[EXERCISE REQUIREMENTS] Single out the lines of the material that contain "computed" and copy them.

%%

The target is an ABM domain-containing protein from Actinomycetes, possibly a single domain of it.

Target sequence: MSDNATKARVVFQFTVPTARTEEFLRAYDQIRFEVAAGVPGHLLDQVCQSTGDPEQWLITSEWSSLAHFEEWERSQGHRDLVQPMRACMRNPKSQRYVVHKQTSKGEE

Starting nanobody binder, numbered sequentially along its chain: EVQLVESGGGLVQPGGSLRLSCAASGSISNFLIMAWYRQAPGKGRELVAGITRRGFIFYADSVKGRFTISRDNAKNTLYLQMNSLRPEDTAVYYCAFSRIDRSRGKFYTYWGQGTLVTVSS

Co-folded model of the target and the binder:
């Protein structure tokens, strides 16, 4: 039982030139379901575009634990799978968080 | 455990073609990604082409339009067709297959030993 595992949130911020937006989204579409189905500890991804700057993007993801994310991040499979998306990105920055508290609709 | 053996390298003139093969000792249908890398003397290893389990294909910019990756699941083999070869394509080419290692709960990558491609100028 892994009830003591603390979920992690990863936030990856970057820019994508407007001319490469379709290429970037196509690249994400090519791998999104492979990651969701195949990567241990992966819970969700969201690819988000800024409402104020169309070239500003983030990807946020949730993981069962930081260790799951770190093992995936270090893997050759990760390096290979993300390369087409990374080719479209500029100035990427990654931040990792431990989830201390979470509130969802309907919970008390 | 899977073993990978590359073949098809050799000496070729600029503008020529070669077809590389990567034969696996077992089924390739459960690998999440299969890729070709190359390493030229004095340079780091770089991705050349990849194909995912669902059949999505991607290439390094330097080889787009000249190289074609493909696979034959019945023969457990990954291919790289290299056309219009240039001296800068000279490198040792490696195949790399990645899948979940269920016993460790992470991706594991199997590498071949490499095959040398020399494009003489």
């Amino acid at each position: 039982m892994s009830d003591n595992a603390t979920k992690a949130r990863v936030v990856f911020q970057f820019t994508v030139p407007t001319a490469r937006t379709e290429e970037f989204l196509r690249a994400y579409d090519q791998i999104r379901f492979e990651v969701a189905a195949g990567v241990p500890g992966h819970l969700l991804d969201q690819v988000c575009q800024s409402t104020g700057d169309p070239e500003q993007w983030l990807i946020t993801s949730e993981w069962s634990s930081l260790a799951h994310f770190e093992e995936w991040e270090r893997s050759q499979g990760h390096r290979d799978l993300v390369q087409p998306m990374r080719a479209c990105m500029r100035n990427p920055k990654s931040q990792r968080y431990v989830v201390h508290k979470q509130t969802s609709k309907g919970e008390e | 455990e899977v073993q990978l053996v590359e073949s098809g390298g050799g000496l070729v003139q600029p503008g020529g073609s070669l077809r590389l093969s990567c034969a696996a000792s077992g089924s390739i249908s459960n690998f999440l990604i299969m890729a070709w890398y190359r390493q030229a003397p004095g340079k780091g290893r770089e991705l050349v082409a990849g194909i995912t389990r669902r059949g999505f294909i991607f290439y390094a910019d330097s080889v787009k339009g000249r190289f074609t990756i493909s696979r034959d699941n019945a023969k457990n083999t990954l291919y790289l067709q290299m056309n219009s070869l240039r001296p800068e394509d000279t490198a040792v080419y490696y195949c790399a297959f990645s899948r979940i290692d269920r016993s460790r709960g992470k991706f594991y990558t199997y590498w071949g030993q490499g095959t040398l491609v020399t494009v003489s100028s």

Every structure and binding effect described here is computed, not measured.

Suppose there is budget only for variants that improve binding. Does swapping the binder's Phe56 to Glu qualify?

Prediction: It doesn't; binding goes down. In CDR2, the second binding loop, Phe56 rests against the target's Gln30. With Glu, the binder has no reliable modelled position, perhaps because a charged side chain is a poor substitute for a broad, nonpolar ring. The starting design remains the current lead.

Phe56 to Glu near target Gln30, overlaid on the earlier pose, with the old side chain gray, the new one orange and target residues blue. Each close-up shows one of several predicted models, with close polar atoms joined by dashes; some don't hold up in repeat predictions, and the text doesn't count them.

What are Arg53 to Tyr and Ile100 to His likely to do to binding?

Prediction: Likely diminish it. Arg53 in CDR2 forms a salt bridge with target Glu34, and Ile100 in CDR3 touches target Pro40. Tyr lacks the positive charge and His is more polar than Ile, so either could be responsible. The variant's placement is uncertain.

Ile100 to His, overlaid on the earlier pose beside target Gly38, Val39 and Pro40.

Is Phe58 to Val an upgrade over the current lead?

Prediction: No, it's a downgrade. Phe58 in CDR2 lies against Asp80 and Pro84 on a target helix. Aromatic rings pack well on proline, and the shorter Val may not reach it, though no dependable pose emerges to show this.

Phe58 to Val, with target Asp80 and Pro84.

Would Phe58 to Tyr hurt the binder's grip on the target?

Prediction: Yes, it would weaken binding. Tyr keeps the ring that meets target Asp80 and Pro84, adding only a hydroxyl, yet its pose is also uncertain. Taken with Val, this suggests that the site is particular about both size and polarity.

%%
%%

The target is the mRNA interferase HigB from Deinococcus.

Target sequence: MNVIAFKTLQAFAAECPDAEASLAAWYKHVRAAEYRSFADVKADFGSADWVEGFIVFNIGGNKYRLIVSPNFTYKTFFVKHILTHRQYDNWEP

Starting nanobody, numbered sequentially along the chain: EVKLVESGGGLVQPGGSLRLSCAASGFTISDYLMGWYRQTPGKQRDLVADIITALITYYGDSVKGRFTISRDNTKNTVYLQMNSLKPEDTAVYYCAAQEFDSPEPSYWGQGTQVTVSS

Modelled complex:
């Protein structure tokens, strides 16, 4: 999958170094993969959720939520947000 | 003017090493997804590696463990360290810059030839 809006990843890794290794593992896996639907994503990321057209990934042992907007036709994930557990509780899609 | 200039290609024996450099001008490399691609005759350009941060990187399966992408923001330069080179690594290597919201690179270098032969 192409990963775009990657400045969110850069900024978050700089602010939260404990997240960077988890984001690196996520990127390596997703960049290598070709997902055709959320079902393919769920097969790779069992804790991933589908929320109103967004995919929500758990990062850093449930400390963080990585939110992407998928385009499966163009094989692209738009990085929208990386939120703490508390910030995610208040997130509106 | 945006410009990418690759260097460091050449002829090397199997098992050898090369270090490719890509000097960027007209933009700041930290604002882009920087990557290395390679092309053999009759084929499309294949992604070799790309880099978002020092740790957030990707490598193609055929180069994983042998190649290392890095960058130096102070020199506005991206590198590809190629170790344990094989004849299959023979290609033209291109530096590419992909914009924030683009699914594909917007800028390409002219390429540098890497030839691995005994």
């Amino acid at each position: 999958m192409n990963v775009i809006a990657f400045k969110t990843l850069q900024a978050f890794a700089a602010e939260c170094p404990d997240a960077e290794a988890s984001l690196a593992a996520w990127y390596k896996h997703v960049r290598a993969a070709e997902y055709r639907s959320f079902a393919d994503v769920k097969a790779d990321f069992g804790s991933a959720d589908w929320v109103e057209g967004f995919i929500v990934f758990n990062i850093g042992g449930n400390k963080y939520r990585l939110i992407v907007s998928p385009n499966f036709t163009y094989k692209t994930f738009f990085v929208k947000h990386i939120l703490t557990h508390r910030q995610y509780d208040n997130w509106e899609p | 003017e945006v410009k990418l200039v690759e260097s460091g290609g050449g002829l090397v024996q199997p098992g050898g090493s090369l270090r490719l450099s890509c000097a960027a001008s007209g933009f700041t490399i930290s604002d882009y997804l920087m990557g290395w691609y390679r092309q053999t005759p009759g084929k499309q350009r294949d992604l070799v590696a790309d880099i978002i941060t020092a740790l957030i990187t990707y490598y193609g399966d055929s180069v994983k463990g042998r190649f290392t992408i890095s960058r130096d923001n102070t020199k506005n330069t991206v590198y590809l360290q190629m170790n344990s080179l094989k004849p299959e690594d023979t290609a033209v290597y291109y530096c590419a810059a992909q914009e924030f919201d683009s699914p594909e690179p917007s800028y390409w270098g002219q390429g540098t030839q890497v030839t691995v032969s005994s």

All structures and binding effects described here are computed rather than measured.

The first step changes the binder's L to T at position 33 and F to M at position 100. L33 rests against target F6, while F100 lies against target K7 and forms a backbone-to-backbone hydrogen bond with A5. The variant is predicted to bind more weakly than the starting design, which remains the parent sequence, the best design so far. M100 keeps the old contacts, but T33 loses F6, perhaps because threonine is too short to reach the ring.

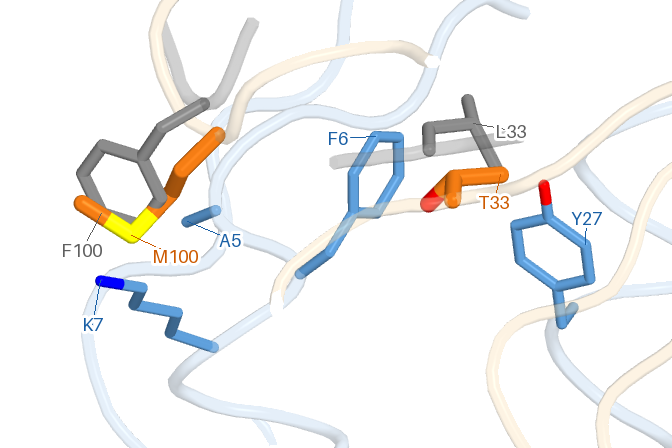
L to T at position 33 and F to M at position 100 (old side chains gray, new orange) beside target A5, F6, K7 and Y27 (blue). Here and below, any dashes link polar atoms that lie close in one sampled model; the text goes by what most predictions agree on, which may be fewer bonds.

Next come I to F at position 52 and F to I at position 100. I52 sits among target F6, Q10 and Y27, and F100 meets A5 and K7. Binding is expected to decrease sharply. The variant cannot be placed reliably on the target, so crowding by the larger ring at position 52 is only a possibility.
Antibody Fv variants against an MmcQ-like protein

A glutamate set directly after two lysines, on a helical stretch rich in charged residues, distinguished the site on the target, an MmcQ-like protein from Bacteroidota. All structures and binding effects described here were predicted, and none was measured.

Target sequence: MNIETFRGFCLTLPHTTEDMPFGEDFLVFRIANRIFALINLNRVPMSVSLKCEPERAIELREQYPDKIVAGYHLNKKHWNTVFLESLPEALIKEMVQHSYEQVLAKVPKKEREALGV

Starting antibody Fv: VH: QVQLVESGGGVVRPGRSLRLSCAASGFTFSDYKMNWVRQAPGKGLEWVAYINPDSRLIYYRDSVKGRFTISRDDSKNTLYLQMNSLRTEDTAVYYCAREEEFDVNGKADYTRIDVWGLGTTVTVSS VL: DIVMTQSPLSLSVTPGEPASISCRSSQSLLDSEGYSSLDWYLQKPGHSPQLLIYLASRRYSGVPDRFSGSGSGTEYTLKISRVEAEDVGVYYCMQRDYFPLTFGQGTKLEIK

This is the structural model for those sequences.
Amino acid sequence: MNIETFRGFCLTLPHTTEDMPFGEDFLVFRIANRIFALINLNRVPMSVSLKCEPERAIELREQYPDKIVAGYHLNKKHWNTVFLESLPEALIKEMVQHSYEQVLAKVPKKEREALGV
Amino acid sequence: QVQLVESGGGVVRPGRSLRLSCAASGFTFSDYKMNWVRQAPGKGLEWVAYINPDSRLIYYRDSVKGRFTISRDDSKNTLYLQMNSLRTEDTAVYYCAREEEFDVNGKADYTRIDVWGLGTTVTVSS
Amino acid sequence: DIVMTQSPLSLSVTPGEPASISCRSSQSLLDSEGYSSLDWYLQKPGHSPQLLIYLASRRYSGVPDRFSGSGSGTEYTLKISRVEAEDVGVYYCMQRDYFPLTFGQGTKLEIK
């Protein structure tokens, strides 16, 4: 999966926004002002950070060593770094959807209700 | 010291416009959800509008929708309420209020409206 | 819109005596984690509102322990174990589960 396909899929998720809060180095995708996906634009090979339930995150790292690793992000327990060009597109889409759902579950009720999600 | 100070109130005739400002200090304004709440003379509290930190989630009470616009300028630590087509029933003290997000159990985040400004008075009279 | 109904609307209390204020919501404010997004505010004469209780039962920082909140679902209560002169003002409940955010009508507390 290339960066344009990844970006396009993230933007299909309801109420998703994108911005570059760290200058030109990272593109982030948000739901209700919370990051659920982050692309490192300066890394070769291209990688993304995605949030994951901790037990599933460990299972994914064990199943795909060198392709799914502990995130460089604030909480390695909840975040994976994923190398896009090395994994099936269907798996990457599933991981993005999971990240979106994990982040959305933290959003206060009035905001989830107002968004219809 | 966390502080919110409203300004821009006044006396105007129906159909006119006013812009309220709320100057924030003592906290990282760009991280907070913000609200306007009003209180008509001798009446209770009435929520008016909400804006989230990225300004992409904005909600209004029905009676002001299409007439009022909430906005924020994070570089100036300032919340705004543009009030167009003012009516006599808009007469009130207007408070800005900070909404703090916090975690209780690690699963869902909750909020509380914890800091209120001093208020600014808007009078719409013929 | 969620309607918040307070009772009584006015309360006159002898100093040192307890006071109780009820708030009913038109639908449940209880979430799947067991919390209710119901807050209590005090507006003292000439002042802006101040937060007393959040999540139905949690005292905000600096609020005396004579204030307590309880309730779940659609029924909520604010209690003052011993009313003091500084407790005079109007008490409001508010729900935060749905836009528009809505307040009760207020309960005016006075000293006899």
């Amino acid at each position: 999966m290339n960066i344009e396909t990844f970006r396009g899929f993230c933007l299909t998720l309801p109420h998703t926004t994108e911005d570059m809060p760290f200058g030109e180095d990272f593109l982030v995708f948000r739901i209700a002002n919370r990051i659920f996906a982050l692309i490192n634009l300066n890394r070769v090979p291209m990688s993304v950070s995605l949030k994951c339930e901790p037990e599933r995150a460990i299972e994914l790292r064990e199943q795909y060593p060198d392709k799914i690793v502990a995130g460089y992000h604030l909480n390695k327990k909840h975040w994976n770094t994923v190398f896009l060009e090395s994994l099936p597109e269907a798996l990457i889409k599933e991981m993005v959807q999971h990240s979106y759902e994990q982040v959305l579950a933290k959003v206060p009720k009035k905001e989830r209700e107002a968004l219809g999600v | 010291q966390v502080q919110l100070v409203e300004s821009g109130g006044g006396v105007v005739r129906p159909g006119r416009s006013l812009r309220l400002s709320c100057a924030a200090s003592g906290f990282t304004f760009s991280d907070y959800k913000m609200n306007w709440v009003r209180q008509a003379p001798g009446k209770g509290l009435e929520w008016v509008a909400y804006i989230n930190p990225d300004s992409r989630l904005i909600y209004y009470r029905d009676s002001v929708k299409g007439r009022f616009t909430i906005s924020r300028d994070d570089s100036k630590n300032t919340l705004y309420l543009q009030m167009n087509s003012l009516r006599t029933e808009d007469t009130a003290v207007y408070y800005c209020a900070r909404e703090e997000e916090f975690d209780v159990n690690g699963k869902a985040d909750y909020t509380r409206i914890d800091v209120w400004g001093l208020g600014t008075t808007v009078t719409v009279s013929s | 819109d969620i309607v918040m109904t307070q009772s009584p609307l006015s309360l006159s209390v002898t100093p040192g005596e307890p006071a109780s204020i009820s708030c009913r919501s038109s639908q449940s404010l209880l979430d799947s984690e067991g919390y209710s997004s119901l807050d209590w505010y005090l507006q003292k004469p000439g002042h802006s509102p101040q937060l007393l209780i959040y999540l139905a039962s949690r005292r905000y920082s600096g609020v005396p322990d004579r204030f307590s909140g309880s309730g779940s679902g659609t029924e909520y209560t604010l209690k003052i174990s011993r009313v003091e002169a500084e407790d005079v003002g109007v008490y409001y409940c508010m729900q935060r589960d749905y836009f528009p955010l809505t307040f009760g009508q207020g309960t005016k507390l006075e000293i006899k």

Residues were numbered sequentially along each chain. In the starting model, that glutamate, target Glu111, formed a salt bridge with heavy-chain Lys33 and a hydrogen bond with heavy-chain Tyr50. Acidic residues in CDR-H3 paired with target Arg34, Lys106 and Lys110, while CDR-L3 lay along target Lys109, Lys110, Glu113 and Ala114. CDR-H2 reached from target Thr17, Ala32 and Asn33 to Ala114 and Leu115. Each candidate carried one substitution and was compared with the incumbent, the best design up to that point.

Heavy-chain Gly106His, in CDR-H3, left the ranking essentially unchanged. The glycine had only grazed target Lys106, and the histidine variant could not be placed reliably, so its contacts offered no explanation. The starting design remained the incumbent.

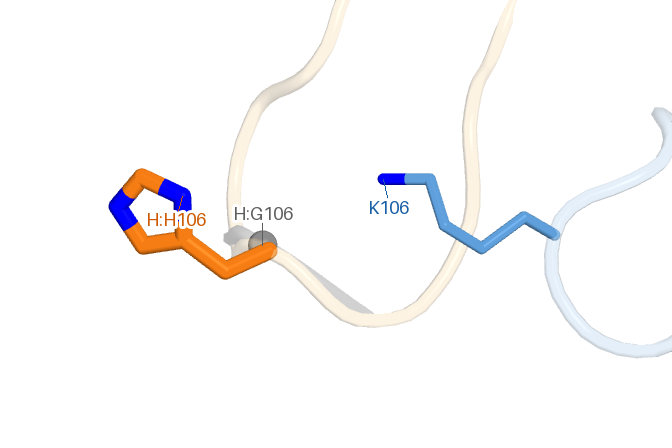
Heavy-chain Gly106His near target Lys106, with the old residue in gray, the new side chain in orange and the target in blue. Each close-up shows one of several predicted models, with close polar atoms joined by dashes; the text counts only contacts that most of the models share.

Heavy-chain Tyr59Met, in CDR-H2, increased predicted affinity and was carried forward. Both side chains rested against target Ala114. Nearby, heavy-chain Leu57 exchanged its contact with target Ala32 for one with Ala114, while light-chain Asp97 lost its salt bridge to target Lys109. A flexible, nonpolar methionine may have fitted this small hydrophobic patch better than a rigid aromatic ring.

%%
%%

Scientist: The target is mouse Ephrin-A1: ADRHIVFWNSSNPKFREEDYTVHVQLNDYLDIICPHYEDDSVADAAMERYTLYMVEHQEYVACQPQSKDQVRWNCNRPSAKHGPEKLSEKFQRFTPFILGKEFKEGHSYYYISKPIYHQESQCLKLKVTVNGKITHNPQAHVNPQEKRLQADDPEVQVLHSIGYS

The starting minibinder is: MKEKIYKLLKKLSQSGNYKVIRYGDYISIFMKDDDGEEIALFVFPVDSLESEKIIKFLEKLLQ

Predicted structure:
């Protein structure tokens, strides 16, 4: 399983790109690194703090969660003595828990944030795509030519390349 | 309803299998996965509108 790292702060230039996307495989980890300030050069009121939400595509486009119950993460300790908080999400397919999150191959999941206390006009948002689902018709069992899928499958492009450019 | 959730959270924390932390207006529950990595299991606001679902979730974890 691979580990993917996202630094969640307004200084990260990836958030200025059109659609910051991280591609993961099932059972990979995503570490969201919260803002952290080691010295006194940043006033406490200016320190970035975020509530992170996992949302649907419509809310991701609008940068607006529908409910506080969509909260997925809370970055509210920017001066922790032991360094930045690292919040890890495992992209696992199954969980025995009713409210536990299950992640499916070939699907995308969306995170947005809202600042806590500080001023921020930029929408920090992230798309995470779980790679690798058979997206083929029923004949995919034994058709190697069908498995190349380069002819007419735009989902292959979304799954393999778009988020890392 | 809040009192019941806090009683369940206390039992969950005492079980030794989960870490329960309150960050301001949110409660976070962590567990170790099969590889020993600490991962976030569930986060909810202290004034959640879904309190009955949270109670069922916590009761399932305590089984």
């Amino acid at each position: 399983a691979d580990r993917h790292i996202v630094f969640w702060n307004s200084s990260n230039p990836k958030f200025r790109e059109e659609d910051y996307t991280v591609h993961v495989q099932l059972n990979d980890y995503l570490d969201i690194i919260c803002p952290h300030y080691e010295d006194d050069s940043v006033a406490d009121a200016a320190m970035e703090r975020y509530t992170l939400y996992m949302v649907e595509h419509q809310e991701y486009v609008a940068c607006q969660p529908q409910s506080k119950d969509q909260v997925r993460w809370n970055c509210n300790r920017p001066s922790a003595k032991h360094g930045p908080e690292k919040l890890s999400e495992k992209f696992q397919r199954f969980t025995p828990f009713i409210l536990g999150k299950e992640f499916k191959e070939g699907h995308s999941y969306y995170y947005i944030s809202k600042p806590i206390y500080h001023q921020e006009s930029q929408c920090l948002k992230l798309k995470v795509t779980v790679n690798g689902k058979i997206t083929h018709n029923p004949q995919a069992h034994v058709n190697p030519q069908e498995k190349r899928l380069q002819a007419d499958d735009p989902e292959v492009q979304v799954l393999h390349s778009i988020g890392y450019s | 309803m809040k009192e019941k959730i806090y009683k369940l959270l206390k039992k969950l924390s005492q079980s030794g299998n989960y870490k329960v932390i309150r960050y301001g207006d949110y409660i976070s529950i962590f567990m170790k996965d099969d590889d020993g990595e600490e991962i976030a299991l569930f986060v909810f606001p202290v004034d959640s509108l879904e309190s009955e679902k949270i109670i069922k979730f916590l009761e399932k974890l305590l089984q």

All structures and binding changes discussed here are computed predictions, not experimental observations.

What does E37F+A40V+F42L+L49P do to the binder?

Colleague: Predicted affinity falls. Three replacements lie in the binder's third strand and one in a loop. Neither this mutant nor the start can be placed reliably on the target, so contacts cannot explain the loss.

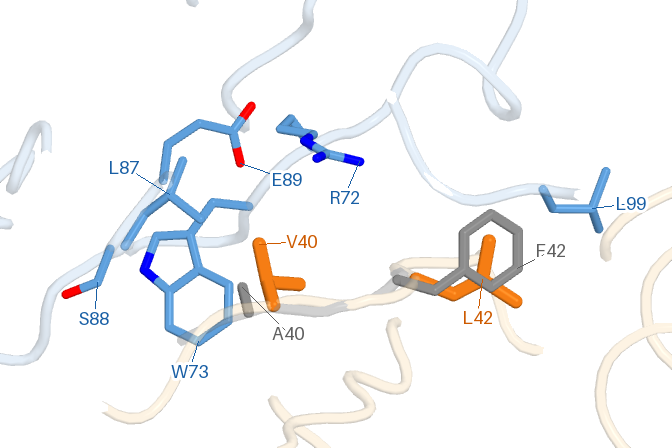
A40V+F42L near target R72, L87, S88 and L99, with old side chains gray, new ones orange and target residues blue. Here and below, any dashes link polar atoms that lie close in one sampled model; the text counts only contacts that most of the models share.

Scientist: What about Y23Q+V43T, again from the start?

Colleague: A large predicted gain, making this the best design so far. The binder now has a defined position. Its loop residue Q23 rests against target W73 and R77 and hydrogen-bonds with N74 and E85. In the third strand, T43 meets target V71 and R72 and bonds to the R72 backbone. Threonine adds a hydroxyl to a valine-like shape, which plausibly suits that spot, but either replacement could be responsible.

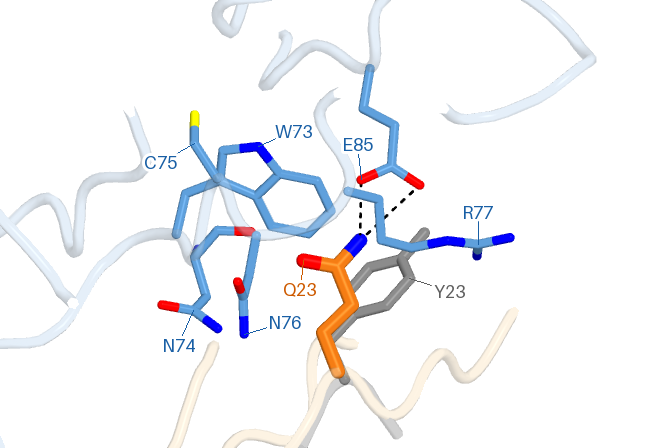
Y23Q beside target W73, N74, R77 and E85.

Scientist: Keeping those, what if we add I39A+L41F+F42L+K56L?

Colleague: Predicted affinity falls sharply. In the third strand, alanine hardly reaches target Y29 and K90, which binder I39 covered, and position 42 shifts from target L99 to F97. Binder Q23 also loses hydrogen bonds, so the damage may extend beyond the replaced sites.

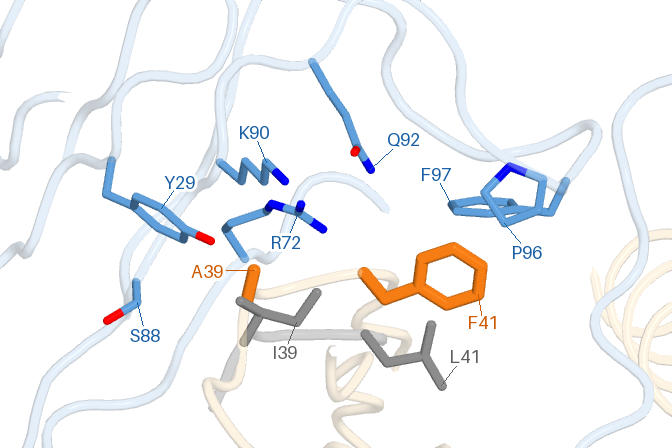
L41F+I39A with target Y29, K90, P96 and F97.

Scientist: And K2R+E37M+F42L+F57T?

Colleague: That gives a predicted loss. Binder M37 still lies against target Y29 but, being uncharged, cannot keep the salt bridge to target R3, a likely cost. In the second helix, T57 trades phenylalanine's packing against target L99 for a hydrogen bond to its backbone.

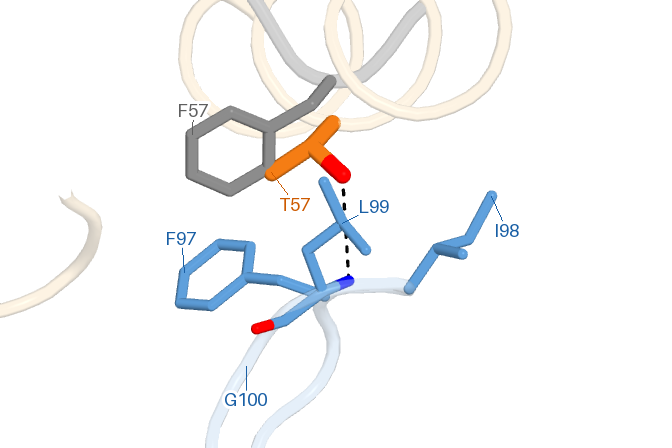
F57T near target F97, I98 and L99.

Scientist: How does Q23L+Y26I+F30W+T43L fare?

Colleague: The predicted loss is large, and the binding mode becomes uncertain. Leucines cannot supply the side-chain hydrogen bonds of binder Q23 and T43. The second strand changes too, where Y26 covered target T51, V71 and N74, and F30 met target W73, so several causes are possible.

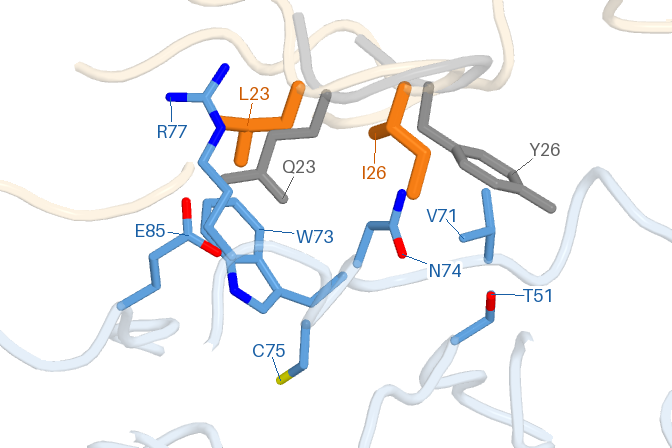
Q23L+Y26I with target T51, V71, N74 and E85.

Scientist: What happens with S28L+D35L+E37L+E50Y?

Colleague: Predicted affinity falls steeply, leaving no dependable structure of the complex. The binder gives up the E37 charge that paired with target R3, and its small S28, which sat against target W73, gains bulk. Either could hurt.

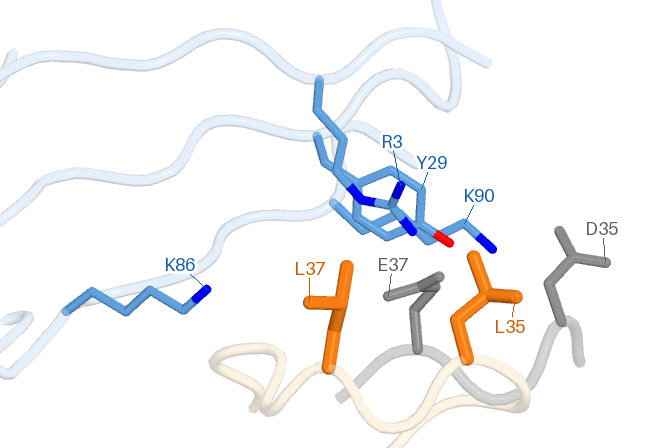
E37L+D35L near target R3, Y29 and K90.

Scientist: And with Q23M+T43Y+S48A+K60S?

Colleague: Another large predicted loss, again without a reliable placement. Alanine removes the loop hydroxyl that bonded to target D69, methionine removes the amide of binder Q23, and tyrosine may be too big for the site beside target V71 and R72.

%%

[RESULT OF THIS TASK]
Every structure and binding effect described here is computed, not measured.
All structures and binding effects described here are computed rather than measured.
All structures and binding changes discussed here are computed predictions, not experimental observations.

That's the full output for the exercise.